= Exercise =
The lines to copy are those in the listing that hold the word "Candidate".

══ Supplied records ══

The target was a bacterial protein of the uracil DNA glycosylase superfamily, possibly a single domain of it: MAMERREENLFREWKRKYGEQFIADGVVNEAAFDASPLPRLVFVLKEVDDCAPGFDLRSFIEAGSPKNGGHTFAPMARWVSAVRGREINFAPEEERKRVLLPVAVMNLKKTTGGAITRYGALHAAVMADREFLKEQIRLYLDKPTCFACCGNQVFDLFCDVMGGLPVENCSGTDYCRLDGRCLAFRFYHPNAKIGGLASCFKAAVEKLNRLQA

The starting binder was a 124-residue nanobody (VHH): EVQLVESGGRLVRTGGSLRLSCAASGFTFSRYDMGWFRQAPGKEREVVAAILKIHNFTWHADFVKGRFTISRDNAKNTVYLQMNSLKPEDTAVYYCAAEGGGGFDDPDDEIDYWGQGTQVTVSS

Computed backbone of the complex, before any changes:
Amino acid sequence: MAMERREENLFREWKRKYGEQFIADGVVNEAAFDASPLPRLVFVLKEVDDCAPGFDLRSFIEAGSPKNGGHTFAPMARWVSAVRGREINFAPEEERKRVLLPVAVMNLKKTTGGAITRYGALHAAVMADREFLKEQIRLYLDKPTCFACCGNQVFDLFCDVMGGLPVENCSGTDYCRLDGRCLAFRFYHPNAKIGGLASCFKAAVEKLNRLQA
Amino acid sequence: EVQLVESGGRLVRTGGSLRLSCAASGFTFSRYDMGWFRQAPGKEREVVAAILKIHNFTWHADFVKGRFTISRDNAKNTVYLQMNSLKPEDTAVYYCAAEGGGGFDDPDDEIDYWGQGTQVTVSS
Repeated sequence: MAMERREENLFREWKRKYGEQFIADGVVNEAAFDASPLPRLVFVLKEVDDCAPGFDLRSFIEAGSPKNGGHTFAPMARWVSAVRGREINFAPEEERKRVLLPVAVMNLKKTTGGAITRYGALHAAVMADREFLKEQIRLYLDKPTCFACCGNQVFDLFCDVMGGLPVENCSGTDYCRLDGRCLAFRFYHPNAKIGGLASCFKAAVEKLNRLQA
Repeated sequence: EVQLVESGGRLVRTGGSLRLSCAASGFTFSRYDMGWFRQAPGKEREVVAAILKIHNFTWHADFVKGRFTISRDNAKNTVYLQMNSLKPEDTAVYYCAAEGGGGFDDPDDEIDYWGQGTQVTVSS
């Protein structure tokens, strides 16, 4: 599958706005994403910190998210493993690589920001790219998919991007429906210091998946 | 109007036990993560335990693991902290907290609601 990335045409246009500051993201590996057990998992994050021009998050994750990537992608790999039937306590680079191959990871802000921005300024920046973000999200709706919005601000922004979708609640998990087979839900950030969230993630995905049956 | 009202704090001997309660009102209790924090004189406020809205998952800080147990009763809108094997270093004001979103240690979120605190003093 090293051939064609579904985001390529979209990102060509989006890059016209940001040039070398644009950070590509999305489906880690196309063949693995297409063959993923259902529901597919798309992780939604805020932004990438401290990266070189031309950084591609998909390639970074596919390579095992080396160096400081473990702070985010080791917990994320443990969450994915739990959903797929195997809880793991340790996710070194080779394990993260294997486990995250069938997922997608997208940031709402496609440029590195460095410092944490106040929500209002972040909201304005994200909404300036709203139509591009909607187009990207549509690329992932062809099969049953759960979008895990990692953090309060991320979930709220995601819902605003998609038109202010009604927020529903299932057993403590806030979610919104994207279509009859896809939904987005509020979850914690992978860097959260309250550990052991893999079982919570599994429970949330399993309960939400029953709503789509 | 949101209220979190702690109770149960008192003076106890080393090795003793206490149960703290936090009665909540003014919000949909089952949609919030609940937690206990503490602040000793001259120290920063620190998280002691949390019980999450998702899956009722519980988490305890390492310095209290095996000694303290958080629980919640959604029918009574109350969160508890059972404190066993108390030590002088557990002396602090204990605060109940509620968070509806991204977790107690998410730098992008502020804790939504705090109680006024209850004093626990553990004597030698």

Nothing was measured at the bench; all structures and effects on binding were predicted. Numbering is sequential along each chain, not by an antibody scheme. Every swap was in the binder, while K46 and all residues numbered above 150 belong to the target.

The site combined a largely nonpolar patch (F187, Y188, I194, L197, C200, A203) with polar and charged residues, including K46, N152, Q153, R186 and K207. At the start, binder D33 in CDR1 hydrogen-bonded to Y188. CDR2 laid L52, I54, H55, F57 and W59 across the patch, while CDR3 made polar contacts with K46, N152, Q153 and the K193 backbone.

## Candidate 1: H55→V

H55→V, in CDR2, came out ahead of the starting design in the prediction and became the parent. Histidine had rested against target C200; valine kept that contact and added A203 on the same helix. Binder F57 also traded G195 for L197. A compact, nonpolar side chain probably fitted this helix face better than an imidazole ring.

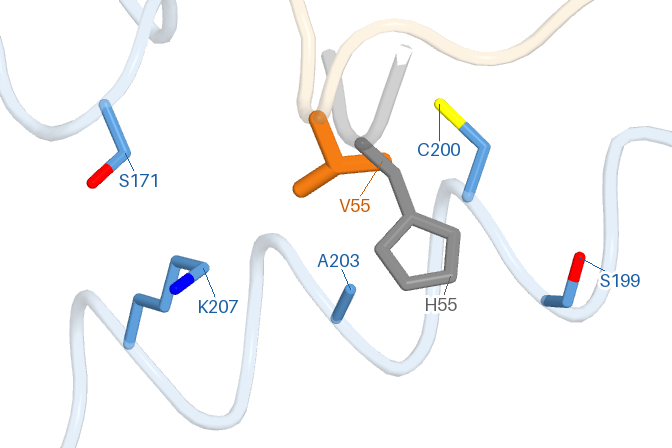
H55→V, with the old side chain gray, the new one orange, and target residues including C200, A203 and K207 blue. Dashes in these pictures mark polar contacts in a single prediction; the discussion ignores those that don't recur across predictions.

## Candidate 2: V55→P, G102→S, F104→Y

═══

= Problem solution =
## Candidate 1: H55→V
## Candidate 2: V55→P, G102→S, F104→Y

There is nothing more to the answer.